▶ Exercise:
Pick every line from the data below that contains the string "Repeated" and copy it.

▶ Supplied information:
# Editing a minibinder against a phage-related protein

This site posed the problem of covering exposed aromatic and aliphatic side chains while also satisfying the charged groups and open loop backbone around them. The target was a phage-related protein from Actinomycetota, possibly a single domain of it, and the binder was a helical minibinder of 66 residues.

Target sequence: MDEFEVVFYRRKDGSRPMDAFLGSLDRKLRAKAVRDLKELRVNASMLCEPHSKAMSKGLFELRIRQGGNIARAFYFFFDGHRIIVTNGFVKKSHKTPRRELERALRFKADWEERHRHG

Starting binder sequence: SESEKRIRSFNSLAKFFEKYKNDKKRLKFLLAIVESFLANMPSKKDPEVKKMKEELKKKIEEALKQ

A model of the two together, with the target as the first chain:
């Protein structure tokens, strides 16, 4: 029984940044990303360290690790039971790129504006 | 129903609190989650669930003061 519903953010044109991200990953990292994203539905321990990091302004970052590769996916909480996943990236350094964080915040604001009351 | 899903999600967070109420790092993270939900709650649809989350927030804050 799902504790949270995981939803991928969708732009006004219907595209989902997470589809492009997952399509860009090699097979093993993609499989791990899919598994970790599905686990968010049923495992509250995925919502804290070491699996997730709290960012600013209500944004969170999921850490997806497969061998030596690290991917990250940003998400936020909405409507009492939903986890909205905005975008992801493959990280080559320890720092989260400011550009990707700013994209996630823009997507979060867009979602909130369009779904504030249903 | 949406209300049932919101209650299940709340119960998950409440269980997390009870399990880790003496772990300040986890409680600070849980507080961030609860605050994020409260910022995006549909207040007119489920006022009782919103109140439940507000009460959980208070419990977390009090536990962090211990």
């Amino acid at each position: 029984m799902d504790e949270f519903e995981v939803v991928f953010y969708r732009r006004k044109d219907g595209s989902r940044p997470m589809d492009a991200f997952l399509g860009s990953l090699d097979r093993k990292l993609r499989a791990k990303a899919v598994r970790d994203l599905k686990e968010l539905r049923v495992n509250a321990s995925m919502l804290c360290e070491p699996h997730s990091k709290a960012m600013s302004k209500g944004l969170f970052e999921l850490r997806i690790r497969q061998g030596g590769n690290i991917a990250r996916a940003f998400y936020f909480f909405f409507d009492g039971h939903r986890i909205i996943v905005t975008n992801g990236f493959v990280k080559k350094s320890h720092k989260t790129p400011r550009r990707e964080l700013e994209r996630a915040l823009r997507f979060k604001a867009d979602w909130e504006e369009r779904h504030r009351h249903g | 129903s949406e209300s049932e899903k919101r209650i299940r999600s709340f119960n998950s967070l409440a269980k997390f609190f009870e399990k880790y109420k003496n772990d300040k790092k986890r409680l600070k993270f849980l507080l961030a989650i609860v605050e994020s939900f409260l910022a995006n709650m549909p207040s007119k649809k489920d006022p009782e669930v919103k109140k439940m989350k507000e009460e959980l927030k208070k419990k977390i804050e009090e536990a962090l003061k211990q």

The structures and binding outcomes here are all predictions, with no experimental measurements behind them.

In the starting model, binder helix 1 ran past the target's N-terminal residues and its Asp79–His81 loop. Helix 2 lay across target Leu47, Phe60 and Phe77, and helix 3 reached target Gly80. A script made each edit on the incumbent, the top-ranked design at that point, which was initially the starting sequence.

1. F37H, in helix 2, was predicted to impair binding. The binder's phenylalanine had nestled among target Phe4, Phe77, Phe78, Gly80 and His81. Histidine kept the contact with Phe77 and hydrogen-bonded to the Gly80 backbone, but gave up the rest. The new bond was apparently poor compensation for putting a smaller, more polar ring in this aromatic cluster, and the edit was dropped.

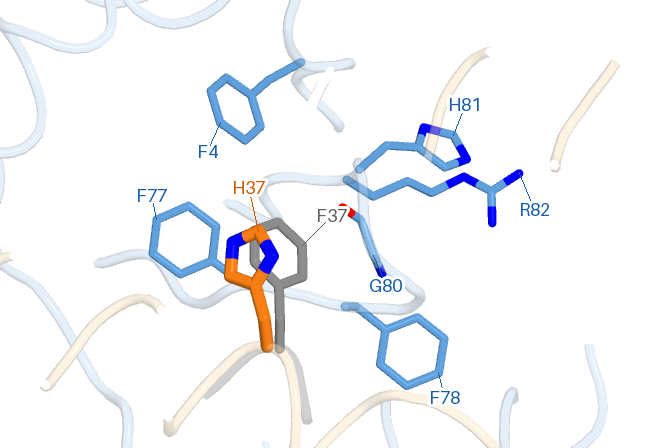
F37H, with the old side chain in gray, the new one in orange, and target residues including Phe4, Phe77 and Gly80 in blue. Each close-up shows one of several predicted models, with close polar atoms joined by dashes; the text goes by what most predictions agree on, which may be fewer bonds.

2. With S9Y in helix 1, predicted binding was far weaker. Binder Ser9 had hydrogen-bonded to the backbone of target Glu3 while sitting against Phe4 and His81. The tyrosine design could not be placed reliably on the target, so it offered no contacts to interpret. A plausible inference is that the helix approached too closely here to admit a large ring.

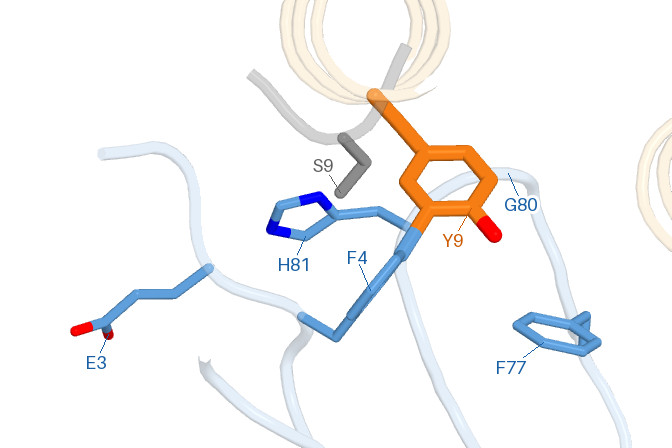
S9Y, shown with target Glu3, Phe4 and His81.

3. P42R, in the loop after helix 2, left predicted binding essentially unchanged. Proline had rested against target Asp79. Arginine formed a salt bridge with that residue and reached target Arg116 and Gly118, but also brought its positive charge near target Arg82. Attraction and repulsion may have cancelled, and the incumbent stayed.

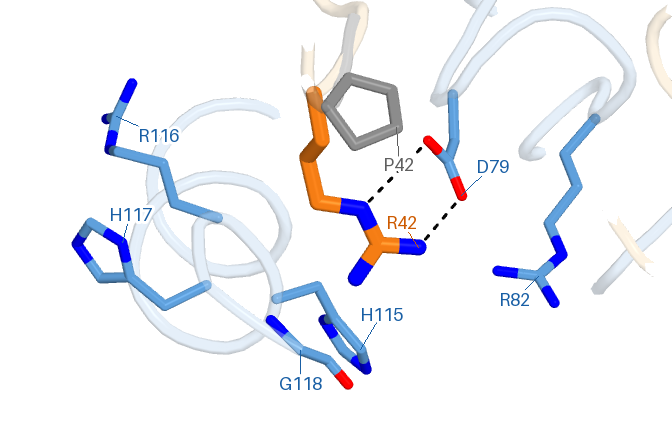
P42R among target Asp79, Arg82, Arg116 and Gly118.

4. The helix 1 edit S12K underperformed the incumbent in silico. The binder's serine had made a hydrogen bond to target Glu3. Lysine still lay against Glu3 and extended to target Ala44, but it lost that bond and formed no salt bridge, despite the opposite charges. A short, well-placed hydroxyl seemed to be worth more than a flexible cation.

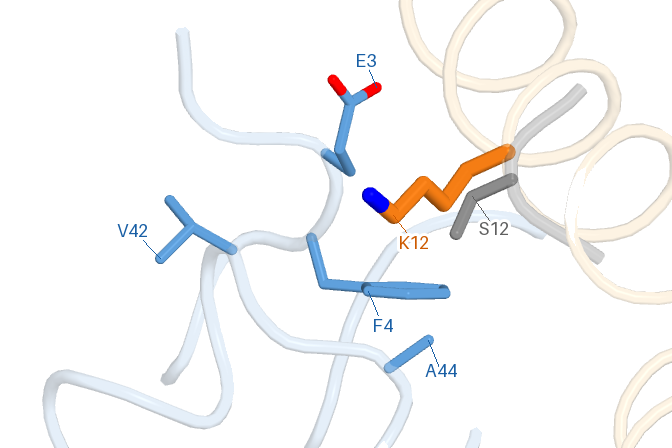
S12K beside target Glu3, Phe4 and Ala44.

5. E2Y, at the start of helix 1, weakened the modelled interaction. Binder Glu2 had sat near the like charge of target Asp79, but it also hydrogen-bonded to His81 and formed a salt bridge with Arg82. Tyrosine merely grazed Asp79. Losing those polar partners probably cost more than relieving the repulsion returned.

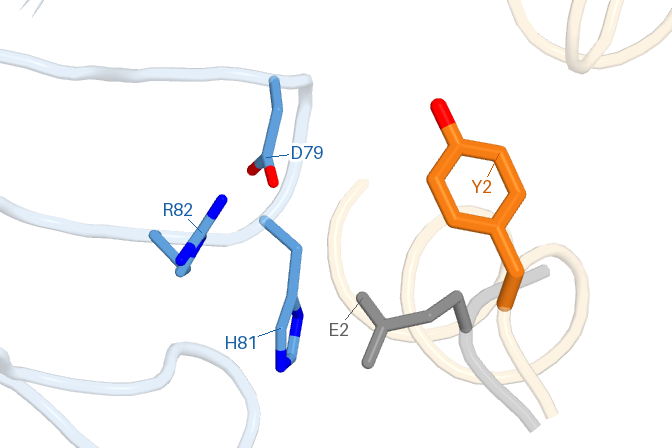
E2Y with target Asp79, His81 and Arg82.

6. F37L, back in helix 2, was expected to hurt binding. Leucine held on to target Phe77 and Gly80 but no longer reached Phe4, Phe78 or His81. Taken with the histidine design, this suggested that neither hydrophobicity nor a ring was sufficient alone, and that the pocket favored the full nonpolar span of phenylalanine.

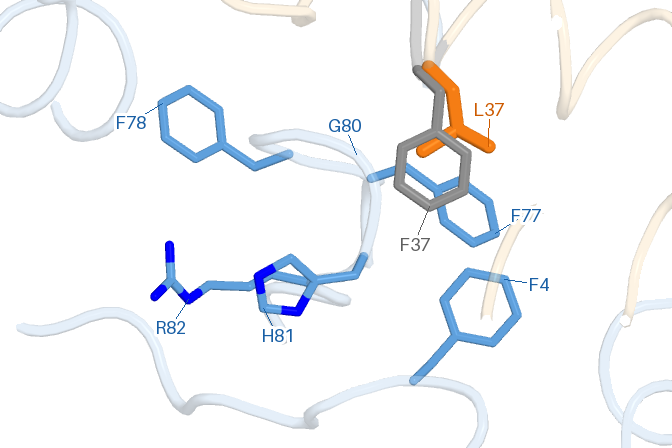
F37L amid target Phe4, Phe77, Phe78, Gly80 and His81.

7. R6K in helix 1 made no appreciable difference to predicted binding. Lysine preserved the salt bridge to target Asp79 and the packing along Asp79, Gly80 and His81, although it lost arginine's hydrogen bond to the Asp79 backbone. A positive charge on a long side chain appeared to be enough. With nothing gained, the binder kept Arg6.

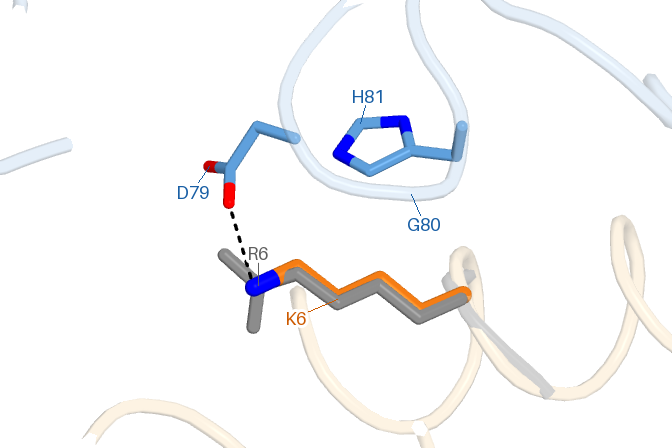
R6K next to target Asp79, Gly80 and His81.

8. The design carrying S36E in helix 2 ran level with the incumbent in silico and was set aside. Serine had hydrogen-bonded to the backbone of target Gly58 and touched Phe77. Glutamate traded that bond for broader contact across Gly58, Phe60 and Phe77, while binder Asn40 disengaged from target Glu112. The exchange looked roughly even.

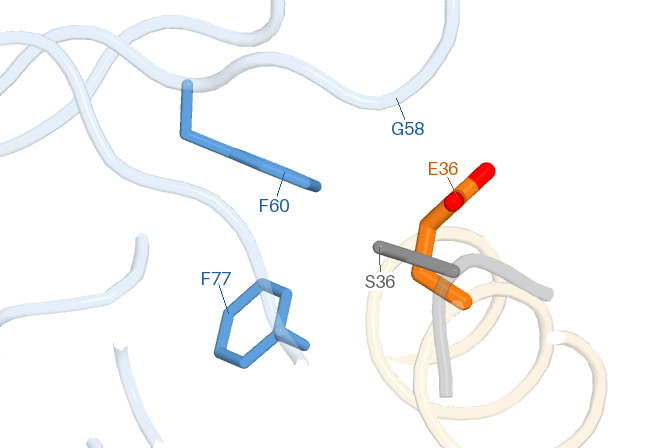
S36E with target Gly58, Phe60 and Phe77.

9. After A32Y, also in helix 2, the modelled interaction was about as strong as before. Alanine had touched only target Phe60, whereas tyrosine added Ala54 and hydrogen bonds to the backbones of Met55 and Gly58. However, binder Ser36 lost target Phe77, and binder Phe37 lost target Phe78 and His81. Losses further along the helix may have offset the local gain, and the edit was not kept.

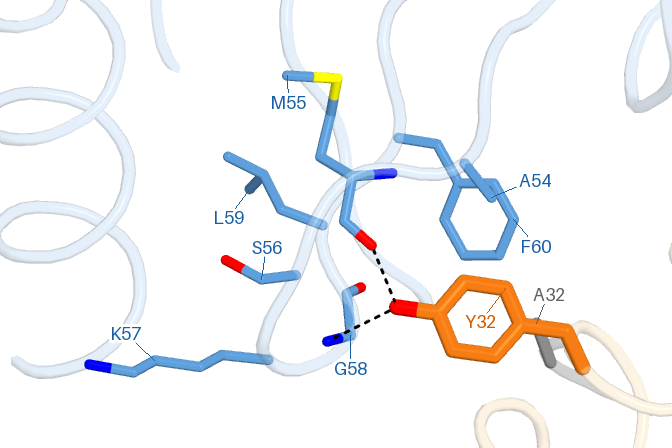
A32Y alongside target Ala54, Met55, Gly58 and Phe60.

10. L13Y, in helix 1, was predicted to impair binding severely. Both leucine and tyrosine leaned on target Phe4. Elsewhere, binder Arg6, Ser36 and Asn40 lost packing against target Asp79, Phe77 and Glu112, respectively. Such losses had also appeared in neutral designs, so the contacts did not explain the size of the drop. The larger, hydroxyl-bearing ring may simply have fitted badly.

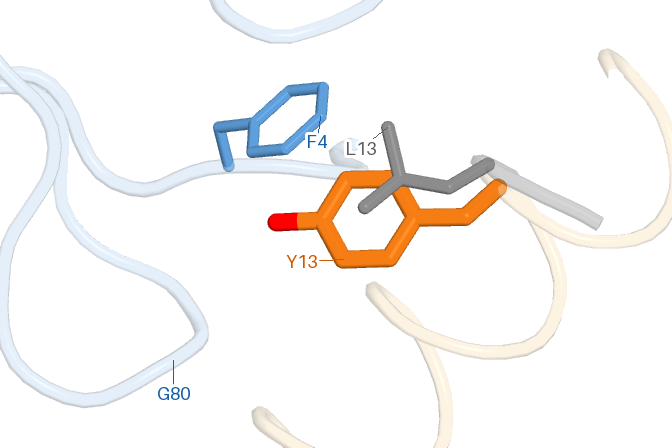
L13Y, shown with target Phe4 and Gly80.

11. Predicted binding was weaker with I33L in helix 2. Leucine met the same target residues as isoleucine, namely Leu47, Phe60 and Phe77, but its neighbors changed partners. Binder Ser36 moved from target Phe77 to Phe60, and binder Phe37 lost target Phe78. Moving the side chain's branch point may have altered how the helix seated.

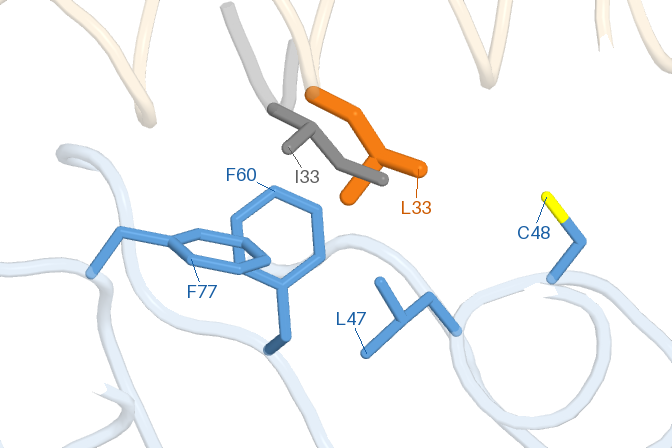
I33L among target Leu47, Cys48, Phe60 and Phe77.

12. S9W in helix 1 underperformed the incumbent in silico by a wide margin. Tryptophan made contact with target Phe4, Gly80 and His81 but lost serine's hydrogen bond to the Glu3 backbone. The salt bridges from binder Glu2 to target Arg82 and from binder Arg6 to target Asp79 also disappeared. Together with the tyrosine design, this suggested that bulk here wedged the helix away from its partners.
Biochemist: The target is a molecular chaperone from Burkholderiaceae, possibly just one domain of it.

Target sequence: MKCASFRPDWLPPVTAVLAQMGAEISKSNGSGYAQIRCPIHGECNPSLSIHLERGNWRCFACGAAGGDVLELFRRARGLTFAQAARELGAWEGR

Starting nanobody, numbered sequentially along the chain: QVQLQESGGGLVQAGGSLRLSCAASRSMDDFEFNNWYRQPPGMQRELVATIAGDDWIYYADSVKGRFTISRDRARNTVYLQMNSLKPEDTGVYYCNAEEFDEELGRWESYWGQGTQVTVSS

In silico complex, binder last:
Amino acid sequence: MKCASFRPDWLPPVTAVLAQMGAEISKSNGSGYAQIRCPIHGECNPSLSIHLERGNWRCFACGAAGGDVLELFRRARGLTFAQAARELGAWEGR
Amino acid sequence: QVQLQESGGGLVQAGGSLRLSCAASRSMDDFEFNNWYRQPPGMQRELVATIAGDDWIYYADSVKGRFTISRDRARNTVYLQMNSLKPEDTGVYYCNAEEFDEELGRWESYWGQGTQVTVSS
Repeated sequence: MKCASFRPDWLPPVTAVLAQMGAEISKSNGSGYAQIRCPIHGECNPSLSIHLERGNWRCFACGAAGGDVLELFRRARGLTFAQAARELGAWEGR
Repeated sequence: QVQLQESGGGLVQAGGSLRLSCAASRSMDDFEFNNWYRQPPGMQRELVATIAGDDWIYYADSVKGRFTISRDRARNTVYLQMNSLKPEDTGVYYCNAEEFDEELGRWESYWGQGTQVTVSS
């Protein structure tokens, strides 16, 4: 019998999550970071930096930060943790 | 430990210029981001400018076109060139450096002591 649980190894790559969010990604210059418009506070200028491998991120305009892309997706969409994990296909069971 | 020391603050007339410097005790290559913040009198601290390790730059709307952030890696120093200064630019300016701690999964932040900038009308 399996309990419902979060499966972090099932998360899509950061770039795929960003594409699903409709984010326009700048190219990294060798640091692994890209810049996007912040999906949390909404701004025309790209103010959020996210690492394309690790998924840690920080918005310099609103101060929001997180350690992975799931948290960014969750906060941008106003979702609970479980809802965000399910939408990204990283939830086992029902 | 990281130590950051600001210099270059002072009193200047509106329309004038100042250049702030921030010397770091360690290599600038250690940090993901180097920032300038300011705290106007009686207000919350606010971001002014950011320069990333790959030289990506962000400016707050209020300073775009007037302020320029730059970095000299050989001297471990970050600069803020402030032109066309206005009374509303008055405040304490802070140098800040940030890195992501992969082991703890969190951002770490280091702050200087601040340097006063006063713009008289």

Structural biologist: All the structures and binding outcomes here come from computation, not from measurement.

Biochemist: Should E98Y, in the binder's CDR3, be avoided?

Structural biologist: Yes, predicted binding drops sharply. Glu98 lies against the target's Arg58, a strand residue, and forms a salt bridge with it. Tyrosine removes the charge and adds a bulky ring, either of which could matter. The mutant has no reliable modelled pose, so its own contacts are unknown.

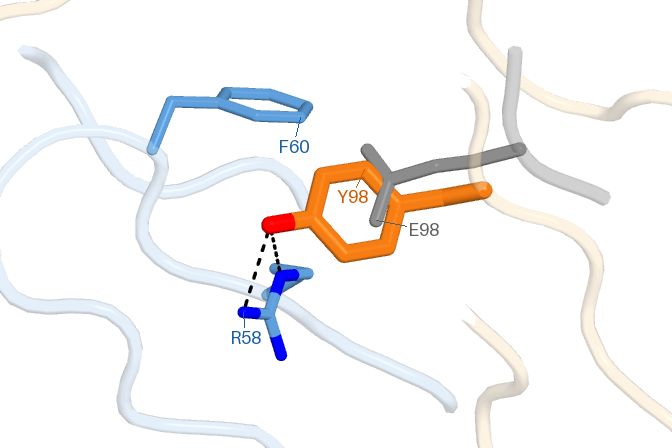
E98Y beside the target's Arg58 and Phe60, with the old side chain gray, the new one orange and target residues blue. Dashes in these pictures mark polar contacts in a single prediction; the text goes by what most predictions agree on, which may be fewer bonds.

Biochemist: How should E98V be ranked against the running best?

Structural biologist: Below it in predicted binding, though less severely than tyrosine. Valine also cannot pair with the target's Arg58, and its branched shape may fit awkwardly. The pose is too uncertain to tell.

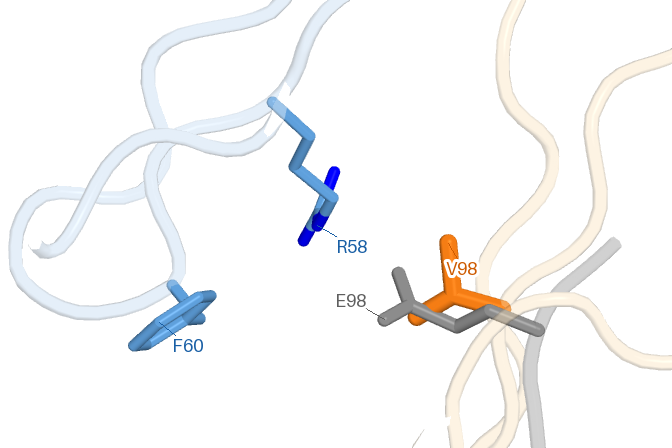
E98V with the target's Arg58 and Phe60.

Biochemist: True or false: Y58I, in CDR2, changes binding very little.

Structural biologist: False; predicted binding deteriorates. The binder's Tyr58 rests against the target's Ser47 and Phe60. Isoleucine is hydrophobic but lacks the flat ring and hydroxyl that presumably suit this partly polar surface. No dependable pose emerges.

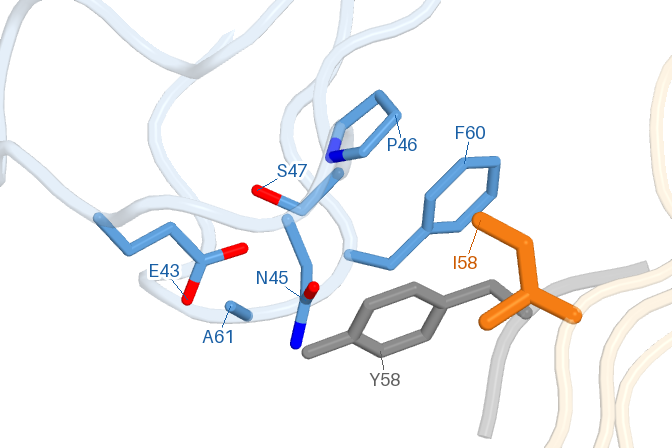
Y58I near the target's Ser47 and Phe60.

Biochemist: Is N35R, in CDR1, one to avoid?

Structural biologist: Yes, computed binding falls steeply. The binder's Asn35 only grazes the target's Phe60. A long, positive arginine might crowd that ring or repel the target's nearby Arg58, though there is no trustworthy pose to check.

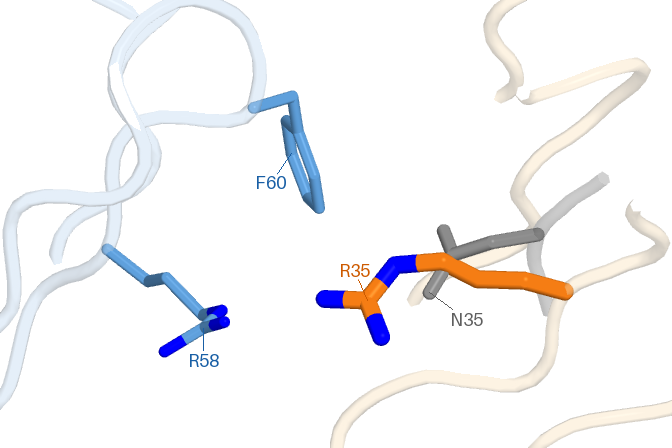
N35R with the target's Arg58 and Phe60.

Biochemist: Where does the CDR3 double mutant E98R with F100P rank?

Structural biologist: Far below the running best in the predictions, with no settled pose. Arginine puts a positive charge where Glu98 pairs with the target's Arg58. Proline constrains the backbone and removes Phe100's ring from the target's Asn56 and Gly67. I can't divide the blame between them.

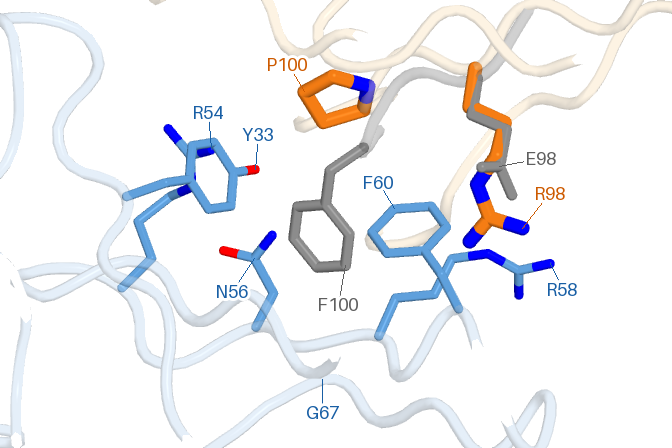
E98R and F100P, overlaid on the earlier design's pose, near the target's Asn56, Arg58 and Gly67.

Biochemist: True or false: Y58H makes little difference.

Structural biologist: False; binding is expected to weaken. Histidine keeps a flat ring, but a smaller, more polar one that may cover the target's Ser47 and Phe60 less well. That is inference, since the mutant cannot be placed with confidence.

▶ Answer below:
Repeated sequence: MKCASFRPDWLPPVTAVLAQMGAEISKSNGSGYAQIRCPIHGECNPSLSIHLERGNWRCFACGAAGGDVLELFRRARGLTFAQAARELGAWEGR
Repeated sequence: QVQLQESGGGLVQAGGSLRLSCAASRSMDDFEFNNWYRQPPGMQRELVATIAGDDWIYYADSVKGRFTISRDRARNTVYLQMNSLKPEDTGVYYCNAEEFDEELGRWESYWGQGTQVTVSS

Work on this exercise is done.